Background information
- Born: January 4, 1977 (age 49) Fresno, California, U.S.
- Genres: Alternative rock; indie rock;
- Instruments: Vocals; guitar; bass; keyboards; drums; percussion;
- Years active: 1992–present
- Member of: Great Northern
- Formerly of: Thirty Seconds to Mars; Earlimart;

= Solon Bixler =

American indie rock musician

Solon Ben Bixler (born January 4, 1977) is an American indie rock musician. He was the guitarist for the bands Thirty Seconds to Mars (2001–2003) and Earlimart. He is currently the lead male vocal and guitar player in the band Great Northern.

==Early life==

He was born Solon Ben Bixler to a musically inclined family, whose musical past included a band called The Wild Blue Yonder, which included his parents and uncle. Solon started to play drums at the age of four.
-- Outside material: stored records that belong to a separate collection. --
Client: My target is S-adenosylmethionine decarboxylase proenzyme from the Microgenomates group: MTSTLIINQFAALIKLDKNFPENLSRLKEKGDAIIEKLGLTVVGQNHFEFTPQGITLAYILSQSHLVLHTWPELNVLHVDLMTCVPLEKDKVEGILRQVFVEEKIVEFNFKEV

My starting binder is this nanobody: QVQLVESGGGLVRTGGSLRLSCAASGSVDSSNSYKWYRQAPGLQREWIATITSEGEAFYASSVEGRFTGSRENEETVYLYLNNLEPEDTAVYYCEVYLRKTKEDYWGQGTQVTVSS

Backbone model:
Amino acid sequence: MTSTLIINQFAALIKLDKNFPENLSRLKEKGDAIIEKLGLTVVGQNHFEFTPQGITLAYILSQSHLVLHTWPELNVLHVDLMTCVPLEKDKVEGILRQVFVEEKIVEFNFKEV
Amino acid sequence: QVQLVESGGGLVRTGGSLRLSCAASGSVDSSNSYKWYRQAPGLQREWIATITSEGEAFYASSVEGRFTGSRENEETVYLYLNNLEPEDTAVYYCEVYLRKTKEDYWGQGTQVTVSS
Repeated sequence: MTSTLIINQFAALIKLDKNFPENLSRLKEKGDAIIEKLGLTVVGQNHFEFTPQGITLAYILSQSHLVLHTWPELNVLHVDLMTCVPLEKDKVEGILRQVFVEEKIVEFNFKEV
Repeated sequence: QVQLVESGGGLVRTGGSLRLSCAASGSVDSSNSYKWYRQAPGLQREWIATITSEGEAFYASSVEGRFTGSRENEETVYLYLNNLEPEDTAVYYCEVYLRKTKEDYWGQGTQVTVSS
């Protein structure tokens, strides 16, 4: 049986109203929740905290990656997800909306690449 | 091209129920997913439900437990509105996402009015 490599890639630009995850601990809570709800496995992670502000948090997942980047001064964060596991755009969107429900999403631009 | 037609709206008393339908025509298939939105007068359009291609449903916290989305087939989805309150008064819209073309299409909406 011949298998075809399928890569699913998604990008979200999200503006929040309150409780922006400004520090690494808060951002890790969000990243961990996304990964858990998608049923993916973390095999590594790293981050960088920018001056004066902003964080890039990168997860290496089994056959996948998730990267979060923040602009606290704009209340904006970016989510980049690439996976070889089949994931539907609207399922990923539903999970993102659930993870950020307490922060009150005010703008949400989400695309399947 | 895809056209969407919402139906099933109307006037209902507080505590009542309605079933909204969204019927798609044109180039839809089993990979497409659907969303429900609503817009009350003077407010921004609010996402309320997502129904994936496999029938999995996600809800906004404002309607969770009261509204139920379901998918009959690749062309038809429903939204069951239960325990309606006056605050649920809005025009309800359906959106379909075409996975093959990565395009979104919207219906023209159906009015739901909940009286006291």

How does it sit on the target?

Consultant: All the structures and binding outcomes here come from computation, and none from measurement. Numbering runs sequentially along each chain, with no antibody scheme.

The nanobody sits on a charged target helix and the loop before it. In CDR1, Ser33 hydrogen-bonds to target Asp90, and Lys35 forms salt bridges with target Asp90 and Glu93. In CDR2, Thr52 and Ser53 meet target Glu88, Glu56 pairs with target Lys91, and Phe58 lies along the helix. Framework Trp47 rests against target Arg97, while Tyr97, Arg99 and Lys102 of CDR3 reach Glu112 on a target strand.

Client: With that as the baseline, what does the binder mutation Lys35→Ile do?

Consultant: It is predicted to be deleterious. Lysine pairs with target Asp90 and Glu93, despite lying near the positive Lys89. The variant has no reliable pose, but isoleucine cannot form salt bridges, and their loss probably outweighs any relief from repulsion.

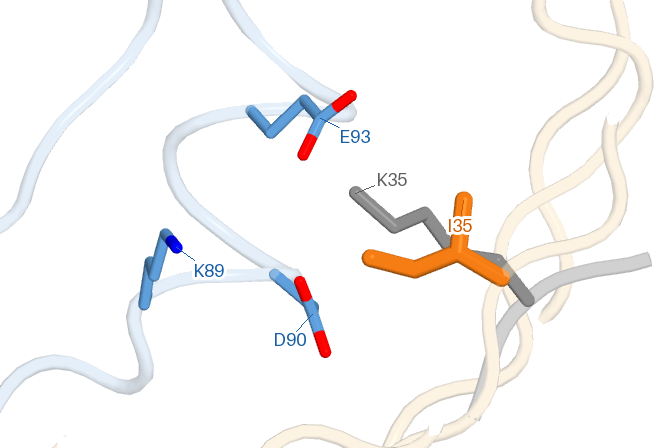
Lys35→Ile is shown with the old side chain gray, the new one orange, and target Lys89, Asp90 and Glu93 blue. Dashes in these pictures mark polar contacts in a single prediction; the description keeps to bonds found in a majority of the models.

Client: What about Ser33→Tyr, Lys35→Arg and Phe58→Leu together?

Music was heavily involved in Solon and his brother's lives. His mother died in the late 1980s. His father later remarried and had another child.

On October 11, 2014, he married Rachel Stolte.

==Music==

In 2001, Solon joined Thirty Seconds to Mars playing guitar. He left the band in 2003 due to issues related to touring. Since 30 Seconds to Mars, Solon has played in a revolving array of bands such as All Smiles, Earlimart and Sea Wolf.

Over the years Solon and Rachel Stolte had been trading music recorded on their own four-track recorders. Eventually this led to creation of Great Northern. Solon, in order to get a band together, asked Davey Latter to join. Latter originally played bass guitar but later moved to drums when Ashley Dzerigian joined.